◆ **WHAT YOU ARE ASKED TO DO**
Count, in the data that follows, every line with the string "complex", and give that count as the whole reply.
◆ ◆ ◆
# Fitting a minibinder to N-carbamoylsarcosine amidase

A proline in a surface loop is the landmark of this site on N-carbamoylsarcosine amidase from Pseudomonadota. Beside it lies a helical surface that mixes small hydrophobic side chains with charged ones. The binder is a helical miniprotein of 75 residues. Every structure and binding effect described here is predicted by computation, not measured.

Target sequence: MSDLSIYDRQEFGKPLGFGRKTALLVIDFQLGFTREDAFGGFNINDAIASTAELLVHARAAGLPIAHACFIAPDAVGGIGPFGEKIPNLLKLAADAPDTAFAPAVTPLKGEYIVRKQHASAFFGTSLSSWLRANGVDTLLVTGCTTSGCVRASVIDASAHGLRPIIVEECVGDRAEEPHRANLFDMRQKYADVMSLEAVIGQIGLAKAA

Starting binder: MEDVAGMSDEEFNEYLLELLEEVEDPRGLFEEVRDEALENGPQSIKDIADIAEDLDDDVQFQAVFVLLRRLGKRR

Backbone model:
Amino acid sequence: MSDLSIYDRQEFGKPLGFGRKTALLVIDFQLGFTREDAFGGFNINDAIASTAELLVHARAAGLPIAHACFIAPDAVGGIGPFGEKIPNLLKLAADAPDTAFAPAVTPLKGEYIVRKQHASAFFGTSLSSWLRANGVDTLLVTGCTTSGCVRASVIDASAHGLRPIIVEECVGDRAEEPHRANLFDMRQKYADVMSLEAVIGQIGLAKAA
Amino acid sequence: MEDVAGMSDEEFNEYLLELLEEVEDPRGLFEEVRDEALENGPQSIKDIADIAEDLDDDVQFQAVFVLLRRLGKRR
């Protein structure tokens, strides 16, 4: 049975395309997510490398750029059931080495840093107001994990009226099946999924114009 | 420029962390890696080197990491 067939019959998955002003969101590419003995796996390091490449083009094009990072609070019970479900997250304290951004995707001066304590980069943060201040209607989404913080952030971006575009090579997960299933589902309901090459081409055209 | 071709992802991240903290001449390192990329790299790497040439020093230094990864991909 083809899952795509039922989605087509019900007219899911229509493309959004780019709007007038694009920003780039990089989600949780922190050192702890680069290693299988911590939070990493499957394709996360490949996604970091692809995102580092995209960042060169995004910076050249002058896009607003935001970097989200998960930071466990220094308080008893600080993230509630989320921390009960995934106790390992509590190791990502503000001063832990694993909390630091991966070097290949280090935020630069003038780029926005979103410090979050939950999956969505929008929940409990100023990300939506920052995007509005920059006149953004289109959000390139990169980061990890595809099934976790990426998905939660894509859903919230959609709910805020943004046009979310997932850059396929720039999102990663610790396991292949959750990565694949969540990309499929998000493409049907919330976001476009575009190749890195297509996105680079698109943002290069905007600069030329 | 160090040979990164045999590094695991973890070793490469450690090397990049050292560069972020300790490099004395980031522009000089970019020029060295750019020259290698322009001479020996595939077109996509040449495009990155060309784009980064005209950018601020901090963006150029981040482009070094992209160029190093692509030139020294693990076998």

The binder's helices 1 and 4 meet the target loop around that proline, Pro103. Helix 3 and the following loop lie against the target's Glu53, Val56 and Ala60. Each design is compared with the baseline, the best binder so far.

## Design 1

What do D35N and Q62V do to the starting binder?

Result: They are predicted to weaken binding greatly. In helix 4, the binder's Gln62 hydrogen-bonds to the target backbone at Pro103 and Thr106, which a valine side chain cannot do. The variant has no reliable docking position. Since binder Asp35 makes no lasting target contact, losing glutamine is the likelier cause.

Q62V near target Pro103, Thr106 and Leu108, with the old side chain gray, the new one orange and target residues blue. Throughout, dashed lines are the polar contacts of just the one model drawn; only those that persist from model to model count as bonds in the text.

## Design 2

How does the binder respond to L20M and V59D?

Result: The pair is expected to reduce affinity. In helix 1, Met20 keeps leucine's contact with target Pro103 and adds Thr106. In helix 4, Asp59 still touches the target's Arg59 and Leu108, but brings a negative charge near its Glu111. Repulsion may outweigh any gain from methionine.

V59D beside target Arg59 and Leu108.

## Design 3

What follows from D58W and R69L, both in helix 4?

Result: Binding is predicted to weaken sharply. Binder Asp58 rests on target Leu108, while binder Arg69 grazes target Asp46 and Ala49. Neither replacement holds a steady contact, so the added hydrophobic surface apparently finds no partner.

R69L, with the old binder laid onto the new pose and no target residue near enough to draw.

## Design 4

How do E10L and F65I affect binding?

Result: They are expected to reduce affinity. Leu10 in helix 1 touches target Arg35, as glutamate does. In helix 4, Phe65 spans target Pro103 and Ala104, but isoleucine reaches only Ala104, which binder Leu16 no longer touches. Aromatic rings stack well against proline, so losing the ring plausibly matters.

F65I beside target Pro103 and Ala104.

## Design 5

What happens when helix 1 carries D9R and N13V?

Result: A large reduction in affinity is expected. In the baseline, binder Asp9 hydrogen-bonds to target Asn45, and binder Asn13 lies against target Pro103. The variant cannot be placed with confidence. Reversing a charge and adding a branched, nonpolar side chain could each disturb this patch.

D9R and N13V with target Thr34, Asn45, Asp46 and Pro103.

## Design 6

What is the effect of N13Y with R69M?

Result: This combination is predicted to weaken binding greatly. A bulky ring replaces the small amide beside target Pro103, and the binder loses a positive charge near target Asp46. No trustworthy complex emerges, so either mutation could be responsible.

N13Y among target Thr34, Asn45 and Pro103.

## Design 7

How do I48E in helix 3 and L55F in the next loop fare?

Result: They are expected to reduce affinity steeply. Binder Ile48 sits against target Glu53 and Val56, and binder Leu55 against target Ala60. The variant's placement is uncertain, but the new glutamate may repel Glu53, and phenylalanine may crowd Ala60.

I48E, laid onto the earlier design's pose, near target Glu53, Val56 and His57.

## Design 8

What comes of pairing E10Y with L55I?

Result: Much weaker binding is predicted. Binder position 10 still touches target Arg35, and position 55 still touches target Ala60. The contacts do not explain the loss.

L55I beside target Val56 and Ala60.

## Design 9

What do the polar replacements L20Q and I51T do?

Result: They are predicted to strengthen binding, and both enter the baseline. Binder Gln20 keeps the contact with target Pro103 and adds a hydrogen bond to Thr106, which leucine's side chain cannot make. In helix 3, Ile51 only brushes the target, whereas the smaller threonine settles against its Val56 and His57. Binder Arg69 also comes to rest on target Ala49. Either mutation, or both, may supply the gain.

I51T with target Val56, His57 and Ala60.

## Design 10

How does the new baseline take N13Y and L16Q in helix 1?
◆ ◆ ◆
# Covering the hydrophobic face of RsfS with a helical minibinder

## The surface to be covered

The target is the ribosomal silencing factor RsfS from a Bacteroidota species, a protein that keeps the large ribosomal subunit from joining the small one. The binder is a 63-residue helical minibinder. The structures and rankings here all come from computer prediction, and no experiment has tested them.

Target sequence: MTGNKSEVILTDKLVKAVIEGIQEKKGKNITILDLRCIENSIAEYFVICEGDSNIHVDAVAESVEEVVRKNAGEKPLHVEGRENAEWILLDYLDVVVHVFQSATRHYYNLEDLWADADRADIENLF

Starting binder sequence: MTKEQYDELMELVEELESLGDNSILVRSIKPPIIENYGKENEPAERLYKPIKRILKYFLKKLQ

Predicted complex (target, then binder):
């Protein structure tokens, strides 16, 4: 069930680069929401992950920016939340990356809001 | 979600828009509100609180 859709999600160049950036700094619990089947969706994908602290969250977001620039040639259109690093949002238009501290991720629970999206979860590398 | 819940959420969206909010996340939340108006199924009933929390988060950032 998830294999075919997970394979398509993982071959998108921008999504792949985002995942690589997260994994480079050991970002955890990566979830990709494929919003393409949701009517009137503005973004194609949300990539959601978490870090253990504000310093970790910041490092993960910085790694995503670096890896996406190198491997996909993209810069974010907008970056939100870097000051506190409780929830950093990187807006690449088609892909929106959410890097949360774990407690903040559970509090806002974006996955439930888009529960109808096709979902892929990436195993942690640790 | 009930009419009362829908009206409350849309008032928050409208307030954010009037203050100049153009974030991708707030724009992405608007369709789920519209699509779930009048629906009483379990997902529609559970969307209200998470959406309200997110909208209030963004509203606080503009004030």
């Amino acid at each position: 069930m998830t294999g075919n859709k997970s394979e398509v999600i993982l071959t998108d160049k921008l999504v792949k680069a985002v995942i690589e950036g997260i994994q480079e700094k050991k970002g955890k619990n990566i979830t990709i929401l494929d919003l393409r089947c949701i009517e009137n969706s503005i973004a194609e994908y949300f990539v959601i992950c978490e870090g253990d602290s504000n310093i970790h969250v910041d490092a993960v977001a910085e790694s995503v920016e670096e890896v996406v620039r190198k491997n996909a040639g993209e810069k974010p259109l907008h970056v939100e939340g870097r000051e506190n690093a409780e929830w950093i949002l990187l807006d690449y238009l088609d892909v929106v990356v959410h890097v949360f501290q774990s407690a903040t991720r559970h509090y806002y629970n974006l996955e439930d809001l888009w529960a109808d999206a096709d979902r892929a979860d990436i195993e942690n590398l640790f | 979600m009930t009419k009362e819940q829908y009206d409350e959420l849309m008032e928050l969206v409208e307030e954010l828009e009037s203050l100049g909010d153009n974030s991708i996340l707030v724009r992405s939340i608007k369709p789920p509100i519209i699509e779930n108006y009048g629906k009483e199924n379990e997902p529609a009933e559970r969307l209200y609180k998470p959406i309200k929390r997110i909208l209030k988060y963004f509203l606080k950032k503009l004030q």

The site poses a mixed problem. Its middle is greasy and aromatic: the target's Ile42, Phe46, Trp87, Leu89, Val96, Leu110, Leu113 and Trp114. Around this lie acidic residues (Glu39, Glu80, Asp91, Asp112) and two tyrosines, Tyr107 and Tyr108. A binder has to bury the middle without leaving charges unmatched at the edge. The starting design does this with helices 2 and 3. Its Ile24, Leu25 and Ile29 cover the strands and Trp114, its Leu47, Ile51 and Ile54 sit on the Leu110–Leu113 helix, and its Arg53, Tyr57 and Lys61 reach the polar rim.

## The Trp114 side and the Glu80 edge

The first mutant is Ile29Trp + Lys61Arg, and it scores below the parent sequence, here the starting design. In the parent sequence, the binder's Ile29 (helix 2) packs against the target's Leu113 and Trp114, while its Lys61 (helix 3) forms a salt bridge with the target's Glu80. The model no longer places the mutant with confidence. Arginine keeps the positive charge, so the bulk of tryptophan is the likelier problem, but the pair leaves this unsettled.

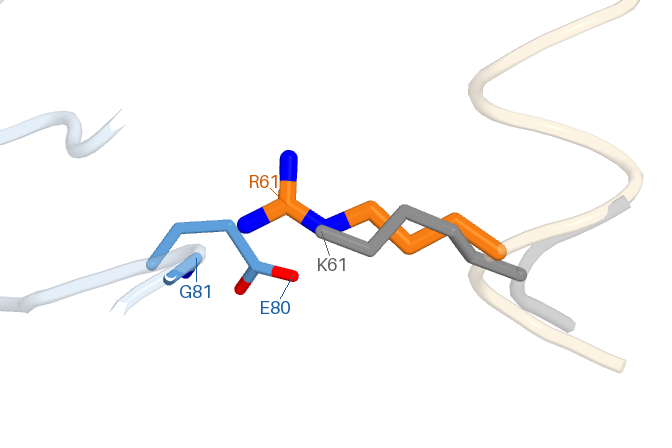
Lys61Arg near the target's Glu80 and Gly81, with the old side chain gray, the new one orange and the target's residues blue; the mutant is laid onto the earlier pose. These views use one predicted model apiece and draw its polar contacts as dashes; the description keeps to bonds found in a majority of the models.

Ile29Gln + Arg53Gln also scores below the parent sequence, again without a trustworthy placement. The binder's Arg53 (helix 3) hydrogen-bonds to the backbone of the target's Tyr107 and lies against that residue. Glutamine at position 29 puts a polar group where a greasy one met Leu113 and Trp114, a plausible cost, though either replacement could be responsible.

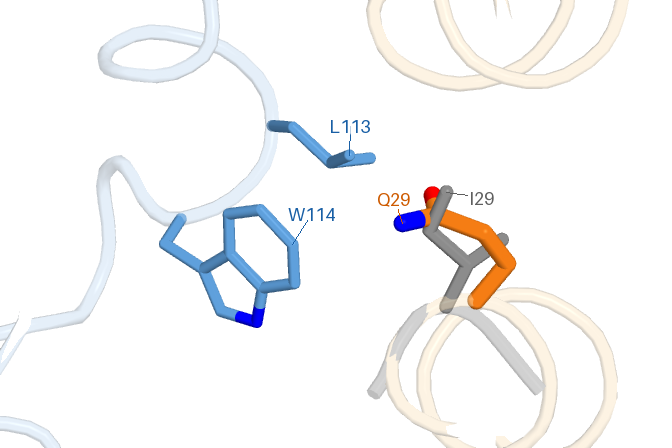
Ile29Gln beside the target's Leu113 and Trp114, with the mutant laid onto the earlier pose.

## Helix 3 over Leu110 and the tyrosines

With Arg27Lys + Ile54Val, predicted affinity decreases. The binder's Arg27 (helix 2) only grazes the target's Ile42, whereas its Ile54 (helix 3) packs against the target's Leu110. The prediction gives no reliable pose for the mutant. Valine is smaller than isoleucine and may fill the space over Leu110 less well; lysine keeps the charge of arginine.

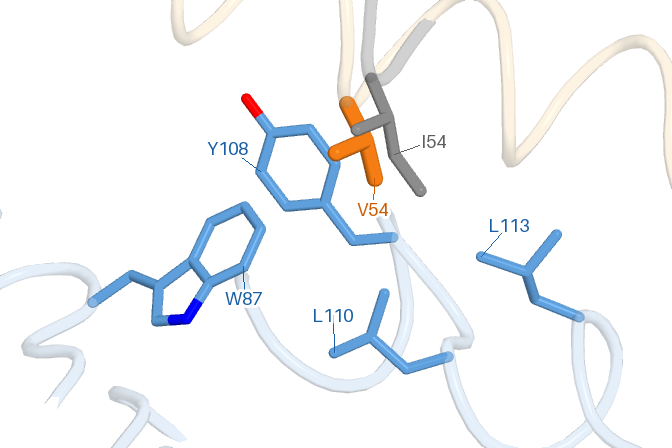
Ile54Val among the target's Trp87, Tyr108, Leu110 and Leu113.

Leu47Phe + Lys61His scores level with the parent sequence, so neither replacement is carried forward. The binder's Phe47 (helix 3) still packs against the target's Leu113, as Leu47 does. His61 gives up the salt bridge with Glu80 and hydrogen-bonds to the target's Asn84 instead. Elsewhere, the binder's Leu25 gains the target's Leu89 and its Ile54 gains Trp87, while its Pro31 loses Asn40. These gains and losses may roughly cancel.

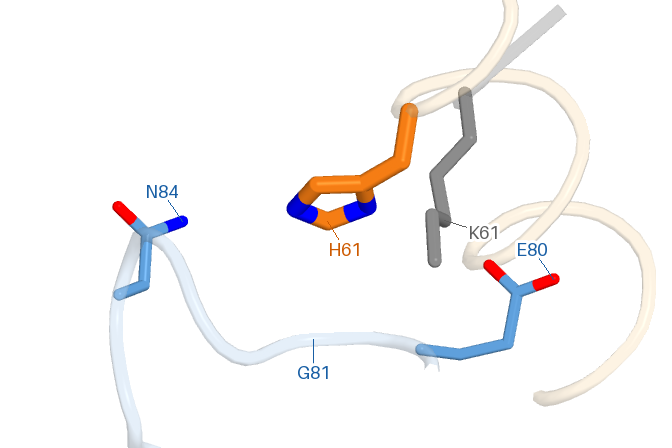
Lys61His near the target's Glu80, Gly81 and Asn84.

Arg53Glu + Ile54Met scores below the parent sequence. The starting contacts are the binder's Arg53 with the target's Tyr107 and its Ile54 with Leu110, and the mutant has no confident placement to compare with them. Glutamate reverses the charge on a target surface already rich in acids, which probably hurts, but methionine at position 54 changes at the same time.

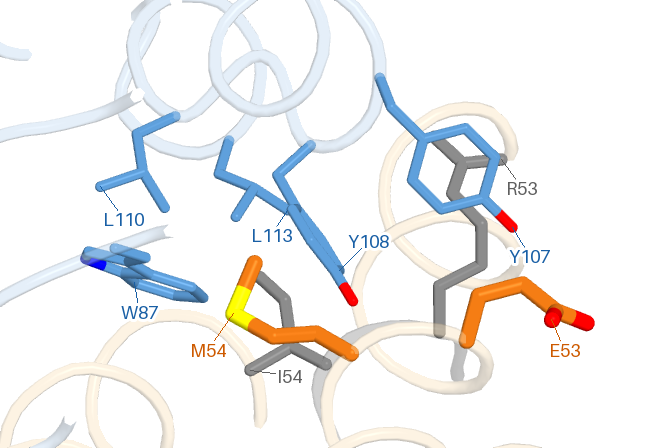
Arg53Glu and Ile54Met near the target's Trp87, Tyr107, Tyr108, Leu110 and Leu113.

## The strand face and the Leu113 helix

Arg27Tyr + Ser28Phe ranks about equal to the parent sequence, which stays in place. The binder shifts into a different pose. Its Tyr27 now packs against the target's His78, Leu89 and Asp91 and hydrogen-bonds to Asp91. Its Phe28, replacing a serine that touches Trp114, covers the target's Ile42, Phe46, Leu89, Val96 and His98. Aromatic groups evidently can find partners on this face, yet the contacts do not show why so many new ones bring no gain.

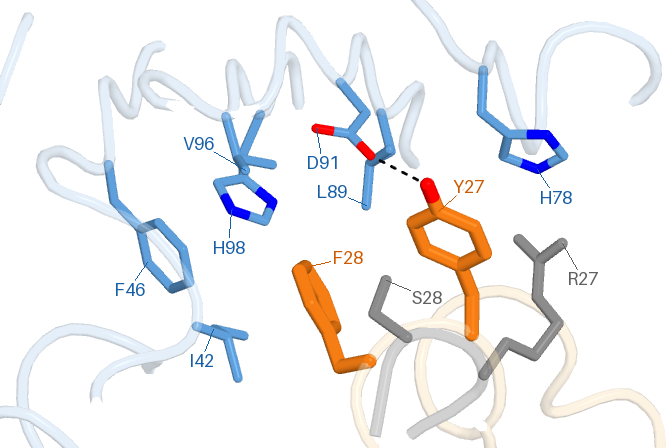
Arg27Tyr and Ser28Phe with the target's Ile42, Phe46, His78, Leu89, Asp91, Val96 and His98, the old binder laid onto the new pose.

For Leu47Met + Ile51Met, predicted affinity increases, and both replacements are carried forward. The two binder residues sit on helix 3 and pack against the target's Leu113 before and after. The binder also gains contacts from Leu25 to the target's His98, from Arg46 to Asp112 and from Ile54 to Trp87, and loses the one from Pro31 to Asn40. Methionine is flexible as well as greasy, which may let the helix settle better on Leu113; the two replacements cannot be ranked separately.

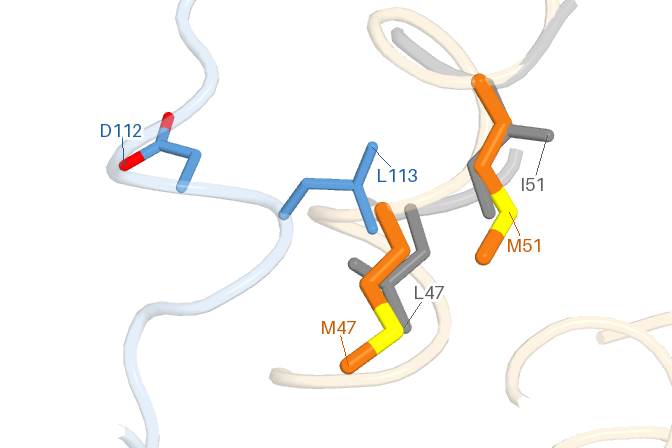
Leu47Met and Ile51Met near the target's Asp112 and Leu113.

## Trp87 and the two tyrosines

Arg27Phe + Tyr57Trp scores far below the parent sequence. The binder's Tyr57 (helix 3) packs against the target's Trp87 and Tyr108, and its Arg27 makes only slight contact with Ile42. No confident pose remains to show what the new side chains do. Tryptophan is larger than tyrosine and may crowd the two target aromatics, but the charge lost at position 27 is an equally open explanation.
◆ ◆ ◆
◆ **ANSWER AREA**
2